A Dynamical Systems Approach to Cognition in Drosophila: from Known Visual Circuits to Models of Behavioral Switching
Time: 13:30 – 14:15 Thursday, 23rd July
System Identification in the Insect Olfactory System: Getting the Input Right using Computational Tools
Time: 15:20 – 16:05 Thursday, 23rd July
Cognition is built on dedicated subsystems: sensory input, evaluation, memory, action selection and ultimately behavioral control. In the olfactory system, attributing a meaning to an olfactory stimulus relies on odor identification. Odor meaning can be coded in evolution (innate systems), or in a lifetime (learned odors), with both systems working in parallel within most animals. However, no sensory system can be understood without understanding all of the sensory input that reaches the brain. This is particularly true for a system that is fundamentally combinatorial, such as the olfactory system.
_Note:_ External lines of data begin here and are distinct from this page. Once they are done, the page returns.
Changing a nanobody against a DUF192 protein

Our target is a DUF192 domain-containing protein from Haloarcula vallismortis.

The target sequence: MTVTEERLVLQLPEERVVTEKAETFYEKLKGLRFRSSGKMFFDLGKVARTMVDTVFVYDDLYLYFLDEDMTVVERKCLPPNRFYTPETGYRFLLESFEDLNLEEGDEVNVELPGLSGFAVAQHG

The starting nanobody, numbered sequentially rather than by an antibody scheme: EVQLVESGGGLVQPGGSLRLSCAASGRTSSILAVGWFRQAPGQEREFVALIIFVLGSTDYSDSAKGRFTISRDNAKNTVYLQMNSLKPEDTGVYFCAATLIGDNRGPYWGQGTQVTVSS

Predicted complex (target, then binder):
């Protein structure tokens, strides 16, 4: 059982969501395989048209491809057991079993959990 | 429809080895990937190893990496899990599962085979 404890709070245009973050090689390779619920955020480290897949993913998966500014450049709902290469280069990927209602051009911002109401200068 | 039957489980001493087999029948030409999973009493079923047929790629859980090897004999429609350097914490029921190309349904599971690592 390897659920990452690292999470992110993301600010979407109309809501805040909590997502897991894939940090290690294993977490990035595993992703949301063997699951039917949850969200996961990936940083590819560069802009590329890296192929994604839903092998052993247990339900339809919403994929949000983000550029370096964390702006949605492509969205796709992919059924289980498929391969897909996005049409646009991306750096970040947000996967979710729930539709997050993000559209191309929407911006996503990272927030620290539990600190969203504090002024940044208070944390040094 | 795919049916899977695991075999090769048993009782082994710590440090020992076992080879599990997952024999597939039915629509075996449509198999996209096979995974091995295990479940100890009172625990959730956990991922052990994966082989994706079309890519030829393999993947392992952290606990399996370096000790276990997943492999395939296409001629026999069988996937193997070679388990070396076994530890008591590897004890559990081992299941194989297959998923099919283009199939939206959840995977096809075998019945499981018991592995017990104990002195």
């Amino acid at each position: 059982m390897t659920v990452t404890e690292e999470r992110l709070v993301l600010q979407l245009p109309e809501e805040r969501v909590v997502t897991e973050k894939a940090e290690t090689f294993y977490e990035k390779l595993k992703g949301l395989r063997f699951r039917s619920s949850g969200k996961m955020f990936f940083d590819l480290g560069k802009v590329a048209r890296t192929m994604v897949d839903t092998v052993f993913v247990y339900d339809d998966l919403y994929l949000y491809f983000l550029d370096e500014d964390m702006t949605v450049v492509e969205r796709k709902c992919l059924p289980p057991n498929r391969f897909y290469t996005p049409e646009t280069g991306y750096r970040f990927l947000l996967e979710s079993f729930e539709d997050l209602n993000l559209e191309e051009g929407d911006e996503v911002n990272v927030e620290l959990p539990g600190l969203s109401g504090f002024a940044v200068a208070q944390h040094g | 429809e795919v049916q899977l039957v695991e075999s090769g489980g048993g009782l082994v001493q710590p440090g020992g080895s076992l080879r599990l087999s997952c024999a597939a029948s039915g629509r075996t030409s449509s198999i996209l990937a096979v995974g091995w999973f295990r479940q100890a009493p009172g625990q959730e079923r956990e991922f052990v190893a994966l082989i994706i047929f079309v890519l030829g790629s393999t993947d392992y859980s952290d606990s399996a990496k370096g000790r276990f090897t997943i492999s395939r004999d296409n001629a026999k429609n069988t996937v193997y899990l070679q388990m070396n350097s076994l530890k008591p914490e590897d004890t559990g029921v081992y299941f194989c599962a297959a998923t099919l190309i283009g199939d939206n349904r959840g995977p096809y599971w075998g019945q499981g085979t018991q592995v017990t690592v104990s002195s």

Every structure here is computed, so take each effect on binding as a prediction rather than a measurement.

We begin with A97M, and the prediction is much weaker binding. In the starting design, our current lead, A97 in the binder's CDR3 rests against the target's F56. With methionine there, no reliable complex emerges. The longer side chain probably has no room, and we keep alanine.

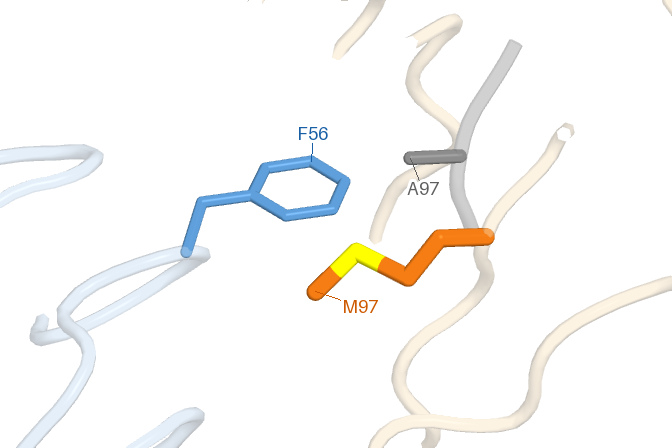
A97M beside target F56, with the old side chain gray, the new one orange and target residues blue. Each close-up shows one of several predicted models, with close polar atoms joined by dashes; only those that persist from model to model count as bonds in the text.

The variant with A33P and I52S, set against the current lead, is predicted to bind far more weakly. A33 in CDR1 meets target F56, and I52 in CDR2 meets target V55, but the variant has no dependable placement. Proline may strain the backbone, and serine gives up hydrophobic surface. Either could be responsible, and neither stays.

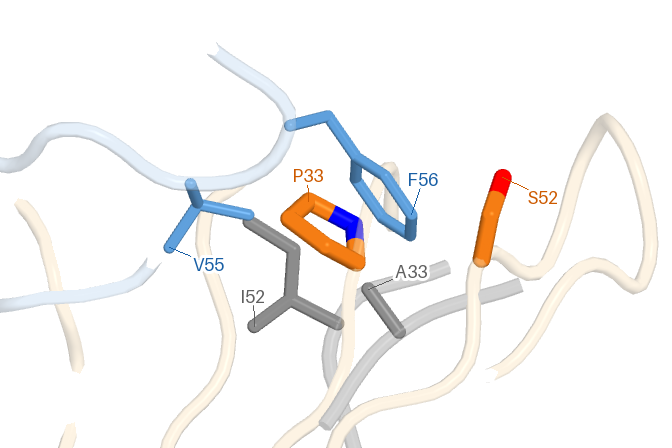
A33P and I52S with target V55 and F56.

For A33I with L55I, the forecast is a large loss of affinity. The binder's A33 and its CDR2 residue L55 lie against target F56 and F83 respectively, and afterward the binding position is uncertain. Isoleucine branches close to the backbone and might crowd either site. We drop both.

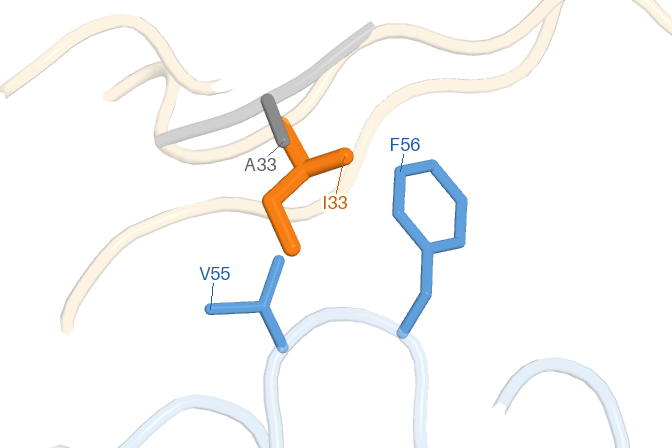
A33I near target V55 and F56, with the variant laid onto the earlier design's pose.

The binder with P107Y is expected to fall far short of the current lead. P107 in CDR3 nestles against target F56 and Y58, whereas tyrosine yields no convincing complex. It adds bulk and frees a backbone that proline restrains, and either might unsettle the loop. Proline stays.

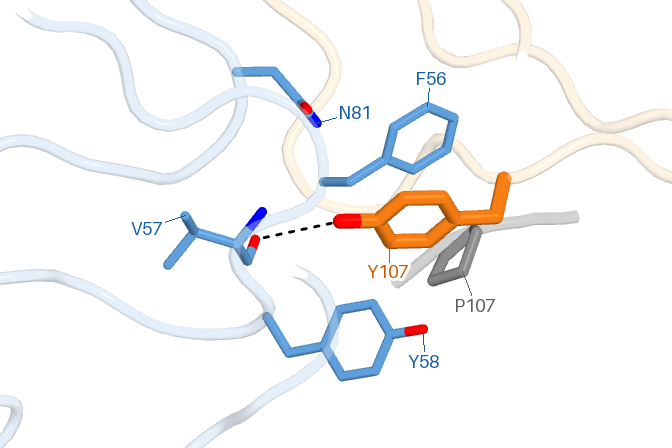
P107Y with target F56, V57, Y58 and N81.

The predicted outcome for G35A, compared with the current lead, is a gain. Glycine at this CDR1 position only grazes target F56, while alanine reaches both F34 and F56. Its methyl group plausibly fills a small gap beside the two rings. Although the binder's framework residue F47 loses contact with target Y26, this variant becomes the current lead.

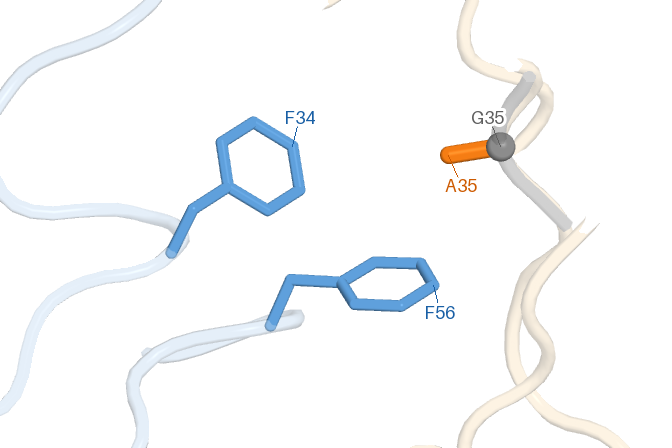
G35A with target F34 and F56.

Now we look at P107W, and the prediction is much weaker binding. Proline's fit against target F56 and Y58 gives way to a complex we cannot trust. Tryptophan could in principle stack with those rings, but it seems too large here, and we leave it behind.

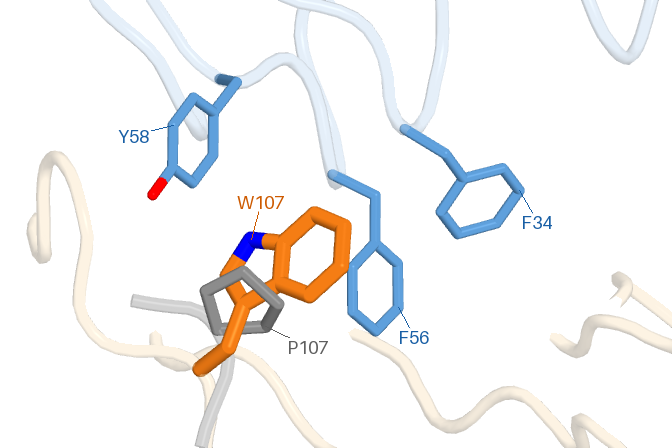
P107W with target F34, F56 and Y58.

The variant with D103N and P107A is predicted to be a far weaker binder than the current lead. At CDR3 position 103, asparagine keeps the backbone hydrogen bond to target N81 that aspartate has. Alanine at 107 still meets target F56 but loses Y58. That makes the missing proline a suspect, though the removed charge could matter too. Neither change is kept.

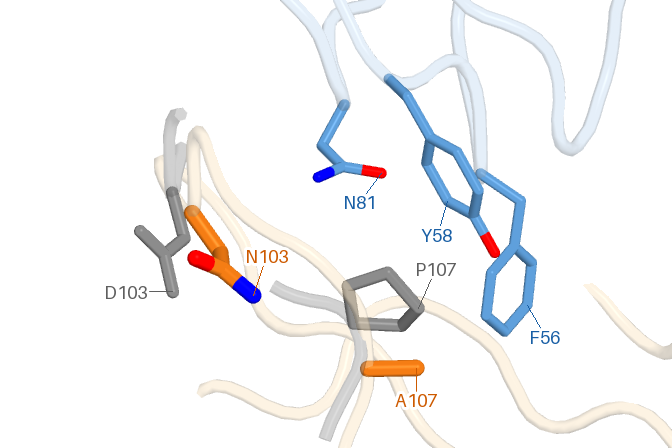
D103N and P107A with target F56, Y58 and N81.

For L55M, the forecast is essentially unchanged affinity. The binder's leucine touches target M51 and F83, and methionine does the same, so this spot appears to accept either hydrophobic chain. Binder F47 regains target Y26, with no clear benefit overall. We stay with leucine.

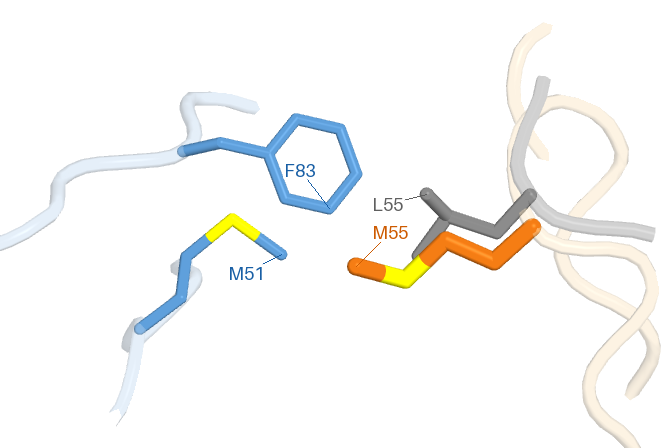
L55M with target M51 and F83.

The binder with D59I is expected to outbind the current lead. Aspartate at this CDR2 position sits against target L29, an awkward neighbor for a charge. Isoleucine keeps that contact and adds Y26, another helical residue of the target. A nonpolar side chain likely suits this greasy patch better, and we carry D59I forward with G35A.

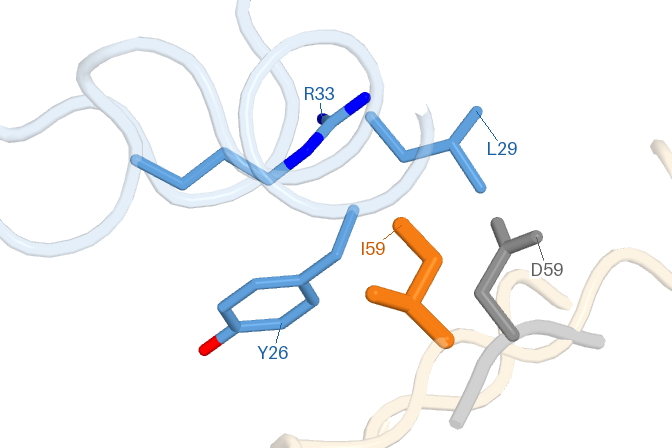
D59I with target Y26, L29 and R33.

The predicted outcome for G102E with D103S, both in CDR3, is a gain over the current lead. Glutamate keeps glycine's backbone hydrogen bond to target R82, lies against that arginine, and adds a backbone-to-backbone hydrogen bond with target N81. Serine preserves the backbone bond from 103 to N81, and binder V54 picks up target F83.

Even though there are situations where all the relevant information about the outside world resides in single information channels (e.g. by activating a pheromone receptor, the presence of that pheromone is conveyed without ambiguity), in most cases, the picture is more complex (e.g., the same pheromone in the wrong olfactory environment will not elicit the same response). The combinatorial nature of olfactory coding has one difficult consequence: no lab will be able to record all responses in all neurons to all possible olfactory stimuli. Therefore, we need a platform that can combine data from different laboratories, using different recording approaches, in order to build a consensus database.
We have built a database of olfactory odor responses in Drosophila (http://neuro.uni.kn/door). Far from being complete, this database is growing and needs to be expanded to include odor-concentration information, odor-mixture information, and dynamic information. We will present the underlying complexity and the current state of the project, and discuss exemplary results with respect to their meaning for the insect life.
Consciousness: A Comparative Approach
Speaker: Andrew Barron, Macquarie University
Time: 16:05 – 16:50 Thursday, 23rd July
A long-term goal for modern neuroscience is to establish the contribution of neurobiological systems to conscious experience. Almost all major endeavours of neuroscience have benefited enormously from a comparative approach that synthesises information and perspectives provided by different animal systems within an evolutionary framework. The study of consciousness has been an exception. It remains questionable whether any non-human research has made any significant contribution to determining mechanisms of consciousness. As there remains no consensus understanding of what consciousness is, the field has relied on experimental paradigms that are uncontroversially associated with consciousness in human subjects. This homocentric bias means that most neuroscientists consider animals – especially invertebrates — incapable of conscious experience. Here we propose that progress can be made if rather than attempting to define what consciousness is the focal question becomes a consideration of what is needed for consciousness. This then enables analysis of what neurobiological mechanisms are necessary to support different conscious capacities. Analysis of conscious capacity is more feasible in non-human animals than analysis of conscious experience, and the wide range of nervous systems across animal phyla provide an essential comparative resource with which to test key hypotheses.